Ведь имя Антон – чеховское, а Серова с Чеховым что-то сближало и роднило. У них, несомненно, было много общего, их тянуло друг к другу, они признавались во взаимной симпатии, недаром Серов так точно схватил черты Антона Павловича в написанном им портрете.

Вот вам и ответ, почтенный Виктор Михайлович, раз уж вы спросили, а я тогда постеснялся своими россказнями отвлекать вас от работы.

Этюд четвертый

Савва Великолепный, Ильеханция, Дрюша и Яшкин дом

Однако почему я об этом так подробно рассказываю? Неспроста, знаете ли, неспроста. На то есть причины, заставляющие поразмышлять о прозвищах и их значении для той эпохи, когда складывался Абрамцевский кружок, когда все дружили, шутили, смеялись и переиначивали имена друг друга, наделяя их новым, подчас неожиданным смыслом. Одно слово – художники, для которых так важен штрих, завершающий мазок, придающий портрету законченность. И прозвища были таким своеобразным мазком…

В семье Саввы Ивановича прозвищами охотно баловались, и это баловство и дурашливость перекинулись на его окружение, а там и пошло, и пошло. Изобретение шутливых прозвищ стало не просто забавой: оно придавало особую свободу и непринужденность общению. В конце концов прозвище – признание в любви, недаром начало всему положили романы Толстого, где все так восторженно любят друг друга, где наряду с непроницаемой светской парадностью, умением себя держать на балах и официальных приемах царит особая домашняя интимность.

Степан Аркадьевич Облонский не был бы Облонским, не будь он к тому же Стивой, а его жена Дарья Александровна не воспринималась бы как законченный образ без ее семейного прозвища – Долли.

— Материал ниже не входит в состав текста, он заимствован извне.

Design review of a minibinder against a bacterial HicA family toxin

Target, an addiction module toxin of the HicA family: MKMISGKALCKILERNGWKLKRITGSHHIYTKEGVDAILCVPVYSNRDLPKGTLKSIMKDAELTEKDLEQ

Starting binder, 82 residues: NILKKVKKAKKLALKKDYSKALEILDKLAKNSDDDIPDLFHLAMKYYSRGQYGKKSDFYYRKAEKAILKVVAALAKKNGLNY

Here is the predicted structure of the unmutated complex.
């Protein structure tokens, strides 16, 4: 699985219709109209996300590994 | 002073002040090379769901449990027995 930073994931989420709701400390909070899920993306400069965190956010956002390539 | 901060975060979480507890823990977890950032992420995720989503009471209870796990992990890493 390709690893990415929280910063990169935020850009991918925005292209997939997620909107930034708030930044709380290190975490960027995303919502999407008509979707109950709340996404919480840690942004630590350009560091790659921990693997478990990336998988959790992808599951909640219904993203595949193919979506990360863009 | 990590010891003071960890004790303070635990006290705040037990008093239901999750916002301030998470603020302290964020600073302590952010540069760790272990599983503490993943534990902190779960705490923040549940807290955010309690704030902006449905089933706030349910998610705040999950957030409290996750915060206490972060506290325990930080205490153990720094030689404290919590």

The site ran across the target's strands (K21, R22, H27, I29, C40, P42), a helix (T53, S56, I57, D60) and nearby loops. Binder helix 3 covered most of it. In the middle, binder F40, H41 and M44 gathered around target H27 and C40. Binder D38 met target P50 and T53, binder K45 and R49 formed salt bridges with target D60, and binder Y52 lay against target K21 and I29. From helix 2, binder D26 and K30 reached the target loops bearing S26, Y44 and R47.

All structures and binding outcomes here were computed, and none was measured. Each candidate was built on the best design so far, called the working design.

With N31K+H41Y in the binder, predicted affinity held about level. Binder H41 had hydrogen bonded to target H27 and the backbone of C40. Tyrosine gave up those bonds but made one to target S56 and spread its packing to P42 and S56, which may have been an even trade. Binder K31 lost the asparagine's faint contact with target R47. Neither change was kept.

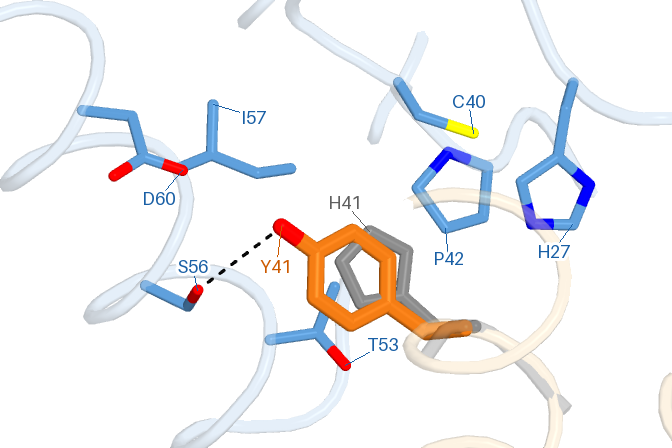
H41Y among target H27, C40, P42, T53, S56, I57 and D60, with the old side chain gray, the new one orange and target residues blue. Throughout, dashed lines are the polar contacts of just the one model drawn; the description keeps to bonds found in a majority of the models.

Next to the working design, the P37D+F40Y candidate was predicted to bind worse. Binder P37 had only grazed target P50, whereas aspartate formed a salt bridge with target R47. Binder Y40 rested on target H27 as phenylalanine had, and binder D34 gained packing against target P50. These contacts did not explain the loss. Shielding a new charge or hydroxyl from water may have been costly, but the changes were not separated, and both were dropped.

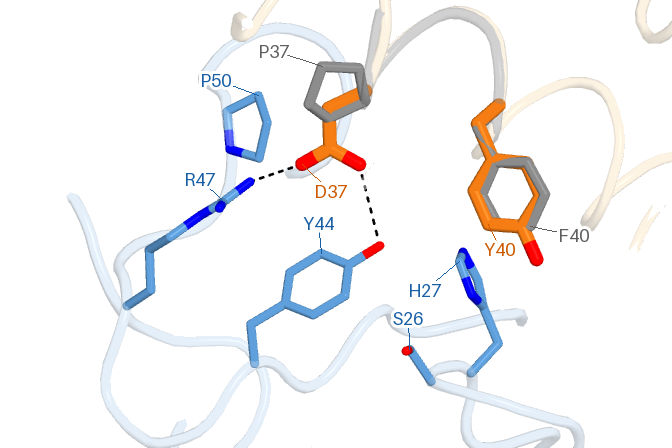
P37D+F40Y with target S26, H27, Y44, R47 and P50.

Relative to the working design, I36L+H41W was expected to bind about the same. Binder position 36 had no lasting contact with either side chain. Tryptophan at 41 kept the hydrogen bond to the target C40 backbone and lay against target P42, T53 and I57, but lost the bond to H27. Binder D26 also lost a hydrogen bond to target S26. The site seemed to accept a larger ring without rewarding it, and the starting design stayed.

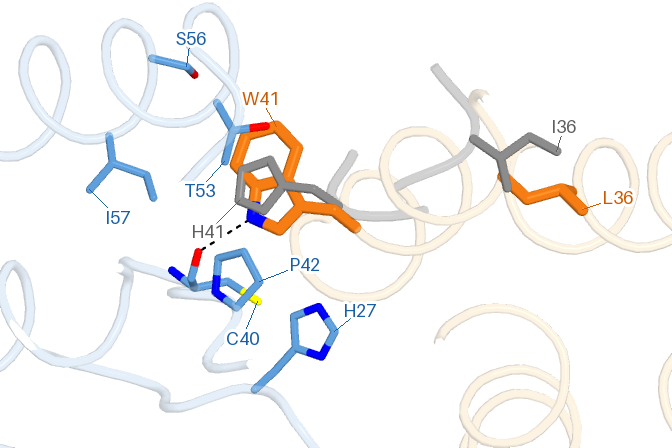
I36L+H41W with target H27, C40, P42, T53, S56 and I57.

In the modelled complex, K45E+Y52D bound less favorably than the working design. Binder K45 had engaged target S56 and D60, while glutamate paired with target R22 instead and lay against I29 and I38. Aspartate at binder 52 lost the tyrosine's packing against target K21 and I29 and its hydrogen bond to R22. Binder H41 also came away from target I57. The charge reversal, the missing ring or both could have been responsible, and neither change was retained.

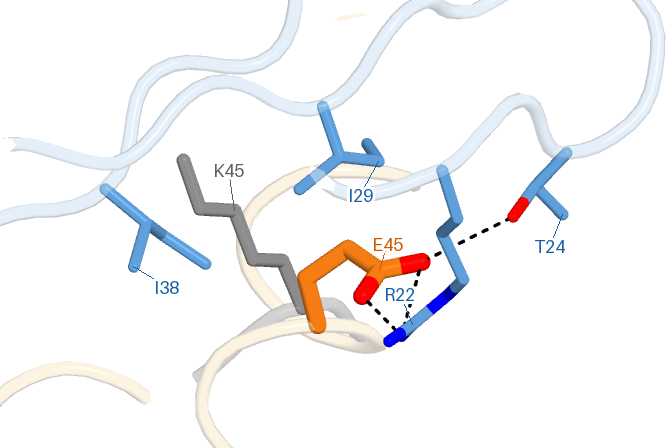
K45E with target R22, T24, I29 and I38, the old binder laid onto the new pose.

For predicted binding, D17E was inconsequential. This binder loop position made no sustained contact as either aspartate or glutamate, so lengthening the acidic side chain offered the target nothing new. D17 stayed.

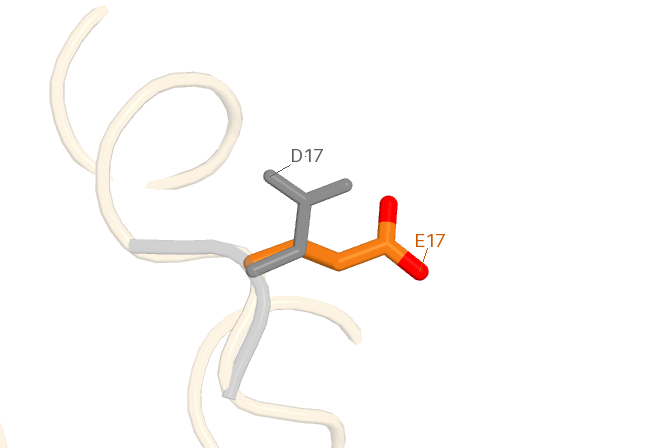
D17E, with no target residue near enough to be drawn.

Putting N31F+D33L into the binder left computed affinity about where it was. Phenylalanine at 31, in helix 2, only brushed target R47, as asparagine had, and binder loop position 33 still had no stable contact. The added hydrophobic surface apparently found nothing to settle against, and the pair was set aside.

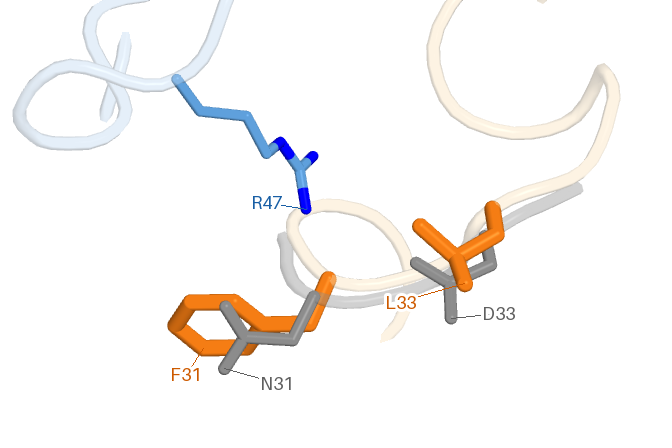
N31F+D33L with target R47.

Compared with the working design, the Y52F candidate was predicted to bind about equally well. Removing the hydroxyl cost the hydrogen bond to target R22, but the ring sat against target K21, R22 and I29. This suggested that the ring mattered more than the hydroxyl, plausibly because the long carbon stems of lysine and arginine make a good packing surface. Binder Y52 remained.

Выражаясь по-ученому (а я иногда к этому склонен, поскольку садоводство – истинная наука), такова была эпоха перехода от века, названного золотым, к тому, который вскоре назовут серебряным. Имена раздваивались на собственно имя и – прозвище, и меж ними, как между заряженными пластинами, возникала особая тончайшая вибрация, проскакивали некие электрические разряды, проносились флюиды, придававшие особую терпкость семейным отношениям, дружбе и любви. Впрочем, не буду мудрствовать, а лучше назову примеры, из коих все станет ясно (хотя иногда ясность и затемняет суть дела).